Stored items from a collection:

BEGIN

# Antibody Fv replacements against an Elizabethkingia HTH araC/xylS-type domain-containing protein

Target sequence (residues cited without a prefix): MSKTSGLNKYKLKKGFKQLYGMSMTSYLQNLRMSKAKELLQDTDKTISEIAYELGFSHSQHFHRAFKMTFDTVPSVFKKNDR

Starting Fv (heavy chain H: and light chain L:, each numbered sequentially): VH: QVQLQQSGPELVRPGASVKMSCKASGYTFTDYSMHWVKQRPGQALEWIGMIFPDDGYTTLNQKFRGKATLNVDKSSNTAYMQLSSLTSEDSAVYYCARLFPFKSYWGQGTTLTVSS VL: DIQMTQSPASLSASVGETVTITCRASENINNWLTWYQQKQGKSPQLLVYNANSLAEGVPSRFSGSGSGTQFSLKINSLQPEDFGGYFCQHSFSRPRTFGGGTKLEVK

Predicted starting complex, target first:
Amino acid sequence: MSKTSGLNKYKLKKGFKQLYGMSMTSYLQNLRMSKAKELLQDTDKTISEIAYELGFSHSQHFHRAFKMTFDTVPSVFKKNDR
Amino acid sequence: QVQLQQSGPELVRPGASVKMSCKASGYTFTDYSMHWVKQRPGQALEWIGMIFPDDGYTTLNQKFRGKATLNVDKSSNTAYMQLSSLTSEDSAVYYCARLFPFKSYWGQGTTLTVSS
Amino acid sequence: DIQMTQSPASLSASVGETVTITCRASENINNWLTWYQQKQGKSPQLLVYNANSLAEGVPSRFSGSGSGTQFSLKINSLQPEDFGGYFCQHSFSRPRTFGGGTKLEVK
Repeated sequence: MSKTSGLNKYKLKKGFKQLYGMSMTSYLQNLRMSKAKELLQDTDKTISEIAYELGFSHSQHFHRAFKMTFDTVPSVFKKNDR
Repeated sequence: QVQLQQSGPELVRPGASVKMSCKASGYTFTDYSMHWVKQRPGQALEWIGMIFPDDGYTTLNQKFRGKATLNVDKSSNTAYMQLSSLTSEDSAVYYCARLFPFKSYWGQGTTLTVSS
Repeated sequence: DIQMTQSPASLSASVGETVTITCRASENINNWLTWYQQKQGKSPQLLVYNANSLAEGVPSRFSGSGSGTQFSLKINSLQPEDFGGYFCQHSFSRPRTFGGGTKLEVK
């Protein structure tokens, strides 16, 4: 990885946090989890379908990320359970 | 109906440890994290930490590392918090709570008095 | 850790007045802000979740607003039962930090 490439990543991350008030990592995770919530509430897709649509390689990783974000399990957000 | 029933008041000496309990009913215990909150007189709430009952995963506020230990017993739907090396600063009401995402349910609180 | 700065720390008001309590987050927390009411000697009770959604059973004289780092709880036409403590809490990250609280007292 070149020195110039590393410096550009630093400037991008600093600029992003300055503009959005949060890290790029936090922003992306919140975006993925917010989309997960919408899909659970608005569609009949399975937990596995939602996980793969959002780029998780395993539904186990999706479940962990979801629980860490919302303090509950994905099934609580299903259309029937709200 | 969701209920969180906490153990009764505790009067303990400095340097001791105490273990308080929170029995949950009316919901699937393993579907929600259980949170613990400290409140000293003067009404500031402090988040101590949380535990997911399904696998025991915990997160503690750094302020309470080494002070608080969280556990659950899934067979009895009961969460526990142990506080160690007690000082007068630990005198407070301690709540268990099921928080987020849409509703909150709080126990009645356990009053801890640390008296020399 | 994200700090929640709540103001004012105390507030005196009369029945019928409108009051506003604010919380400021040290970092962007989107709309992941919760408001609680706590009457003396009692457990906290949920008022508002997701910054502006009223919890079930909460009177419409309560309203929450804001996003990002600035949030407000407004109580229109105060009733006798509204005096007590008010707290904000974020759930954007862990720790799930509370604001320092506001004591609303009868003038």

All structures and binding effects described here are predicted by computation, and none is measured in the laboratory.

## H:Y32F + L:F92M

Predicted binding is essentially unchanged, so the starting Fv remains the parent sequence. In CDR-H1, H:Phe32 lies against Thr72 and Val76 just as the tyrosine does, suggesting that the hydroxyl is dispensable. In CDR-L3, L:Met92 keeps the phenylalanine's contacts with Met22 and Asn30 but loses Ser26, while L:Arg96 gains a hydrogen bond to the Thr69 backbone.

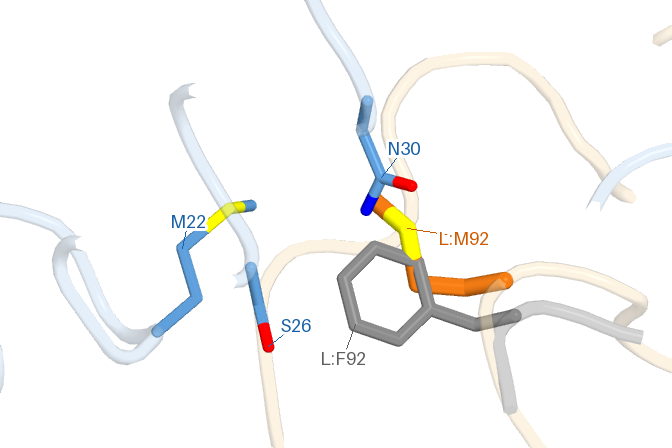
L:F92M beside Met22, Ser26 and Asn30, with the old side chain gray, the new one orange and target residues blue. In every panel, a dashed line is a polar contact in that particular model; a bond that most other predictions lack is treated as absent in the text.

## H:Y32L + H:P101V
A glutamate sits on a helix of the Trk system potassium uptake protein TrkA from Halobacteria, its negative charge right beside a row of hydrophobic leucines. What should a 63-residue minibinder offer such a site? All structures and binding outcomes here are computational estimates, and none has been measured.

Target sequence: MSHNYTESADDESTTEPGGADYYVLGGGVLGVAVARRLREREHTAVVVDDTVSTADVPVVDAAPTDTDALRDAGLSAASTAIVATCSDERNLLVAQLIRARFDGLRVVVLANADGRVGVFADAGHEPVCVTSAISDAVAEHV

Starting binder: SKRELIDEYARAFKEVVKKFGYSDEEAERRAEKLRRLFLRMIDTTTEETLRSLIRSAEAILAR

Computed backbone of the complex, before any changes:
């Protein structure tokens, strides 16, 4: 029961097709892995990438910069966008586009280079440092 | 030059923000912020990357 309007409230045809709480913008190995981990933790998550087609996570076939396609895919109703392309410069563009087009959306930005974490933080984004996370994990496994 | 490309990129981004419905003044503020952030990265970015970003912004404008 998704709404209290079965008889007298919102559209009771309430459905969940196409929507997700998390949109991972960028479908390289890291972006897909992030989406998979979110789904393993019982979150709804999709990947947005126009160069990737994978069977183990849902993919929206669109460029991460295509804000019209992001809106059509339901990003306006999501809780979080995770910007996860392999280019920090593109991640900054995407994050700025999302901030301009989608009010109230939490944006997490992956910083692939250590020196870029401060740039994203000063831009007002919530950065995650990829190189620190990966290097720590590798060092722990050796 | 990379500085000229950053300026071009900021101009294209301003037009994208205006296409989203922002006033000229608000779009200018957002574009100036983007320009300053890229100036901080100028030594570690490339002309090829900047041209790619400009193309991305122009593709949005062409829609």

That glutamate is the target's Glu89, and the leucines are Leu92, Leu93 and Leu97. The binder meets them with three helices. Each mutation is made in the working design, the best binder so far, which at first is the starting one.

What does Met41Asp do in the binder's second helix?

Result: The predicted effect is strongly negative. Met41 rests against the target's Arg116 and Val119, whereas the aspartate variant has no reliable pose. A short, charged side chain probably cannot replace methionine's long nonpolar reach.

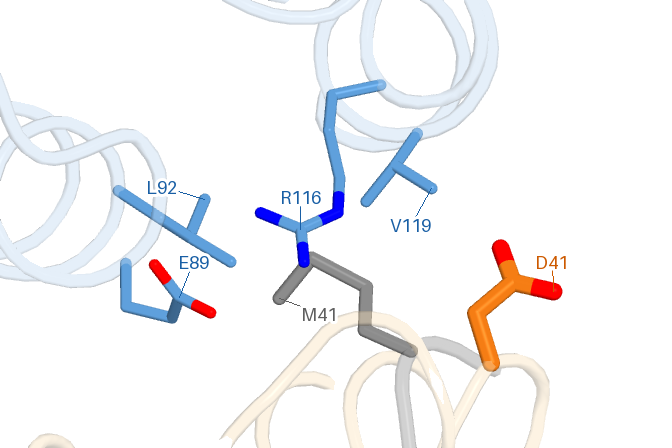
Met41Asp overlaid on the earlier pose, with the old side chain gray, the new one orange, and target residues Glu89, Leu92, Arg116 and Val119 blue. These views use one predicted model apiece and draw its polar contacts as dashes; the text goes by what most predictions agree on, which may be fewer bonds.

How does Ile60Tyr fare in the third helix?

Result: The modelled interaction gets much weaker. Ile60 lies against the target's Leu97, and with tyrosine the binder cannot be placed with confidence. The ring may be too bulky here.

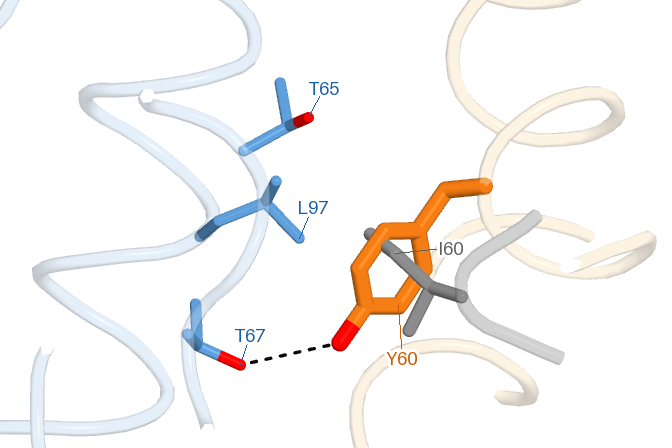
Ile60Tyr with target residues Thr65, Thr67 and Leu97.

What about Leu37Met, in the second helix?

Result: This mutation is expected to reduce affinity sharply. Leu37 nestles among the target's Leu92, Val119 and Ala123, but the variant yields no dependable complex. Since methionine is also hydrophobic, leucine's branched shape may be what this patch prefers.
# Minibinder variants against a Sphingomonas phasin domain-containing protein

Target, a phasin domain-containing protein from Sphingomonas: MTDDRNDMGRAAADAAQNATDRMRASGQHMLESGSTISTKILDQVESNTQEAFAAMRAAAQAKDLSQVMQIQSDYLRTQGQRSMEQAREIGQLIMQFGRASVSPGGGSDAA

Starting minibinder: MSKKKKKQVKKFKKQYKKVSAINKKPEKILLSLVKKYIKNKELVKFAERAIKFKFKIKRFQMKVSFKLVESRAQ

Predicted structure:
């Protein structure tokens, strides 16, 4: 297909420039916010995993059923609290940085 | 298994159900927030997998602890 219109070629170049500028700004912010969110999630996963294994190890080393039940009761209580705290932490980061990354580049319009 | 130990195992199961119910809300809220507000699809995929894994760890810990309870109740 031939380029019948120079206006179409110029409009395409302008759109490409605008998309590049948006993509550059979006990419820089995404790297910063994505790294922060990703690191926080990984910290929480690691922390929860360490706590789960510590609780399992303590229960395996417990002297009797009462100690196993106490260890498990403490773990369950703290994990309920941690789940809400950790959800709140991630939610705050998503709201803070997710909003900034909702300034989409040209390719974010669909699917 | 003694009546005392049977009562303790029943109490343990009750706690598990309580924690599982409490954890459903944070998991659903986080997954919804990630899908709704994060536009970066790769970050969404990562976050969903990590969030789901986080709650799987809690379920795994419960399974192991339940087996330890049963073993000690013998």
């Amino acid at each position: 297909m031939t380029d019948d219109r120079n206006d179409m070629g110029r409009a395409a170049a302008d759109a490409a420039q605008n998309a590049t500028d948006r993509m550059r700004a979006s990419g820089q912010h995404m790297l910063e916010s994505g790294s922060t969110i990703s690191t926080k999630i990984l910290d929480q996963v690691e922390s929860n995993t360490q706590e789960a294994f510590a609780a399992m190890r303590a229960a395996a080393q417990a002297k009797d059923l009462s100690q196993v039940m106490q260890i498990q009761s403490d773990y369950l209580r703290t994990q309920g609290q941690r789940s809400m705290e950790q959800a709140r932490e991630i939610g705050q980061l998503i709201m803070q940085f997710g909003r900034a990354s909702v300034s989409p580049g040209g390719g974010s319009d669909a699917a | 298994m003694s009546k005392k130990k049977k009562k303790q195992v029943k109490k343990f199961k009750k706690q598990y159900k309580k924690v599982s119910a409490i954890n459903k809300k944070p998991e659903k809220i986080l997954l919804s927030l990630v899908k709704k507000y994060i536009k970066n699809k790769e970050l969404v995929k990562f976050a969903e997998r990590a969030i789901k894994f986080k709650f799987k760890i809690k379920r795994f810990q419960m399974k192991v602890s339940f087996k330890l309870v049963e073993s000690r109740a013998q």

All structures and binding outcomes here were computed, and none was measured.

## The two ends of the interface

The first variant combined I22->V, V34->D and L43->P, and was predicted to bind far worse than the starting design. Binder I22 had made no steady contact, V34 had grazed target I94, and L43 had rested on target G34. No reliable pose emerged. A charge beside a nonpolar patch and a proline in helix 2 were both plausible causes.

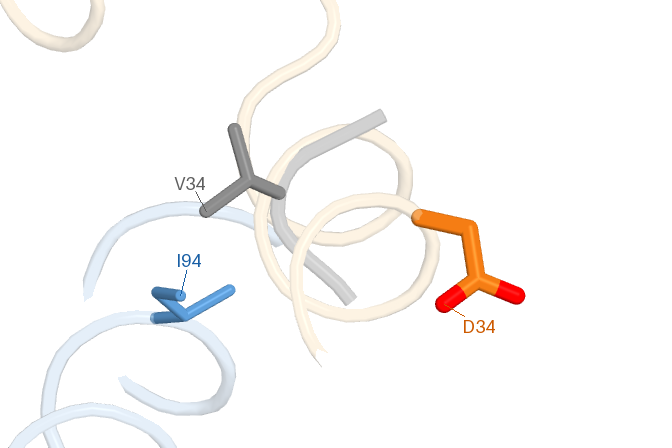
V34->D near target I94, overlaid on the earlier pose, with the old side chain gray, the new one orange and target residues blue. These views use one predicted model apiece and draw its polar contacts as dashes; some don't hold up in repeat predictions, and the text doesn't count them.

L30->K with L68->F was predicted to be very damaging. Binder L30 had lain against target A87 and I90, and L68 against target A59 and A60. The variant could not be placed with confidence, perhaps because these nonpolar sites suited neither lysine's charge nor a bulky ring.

END

Within the data above, the span starting at the line containing "L:F92M beside Met22, Ser26" and ending at the line containing "A glutamate sits" is to be retyped exactly, with no other lines.

L:F92M beside Met22, Ser26 and Asn30, with the old side chain gray, the new one orange and target residues blue. In every panel, a dashed line is a polar contact in that particular model; a bond that most other predictions lack is treated as absent in the text.

## H:Y32L + H:P101V
A glutamate sits on a helix of the Trk system potassium uptake protein TrkA from Halobacteria, its negative charge right beside a row of hydrophobic leucines. What should a 63-residue minibinder offer such a site? All structures and binding outcomes here are computational estimates, and none has been measured.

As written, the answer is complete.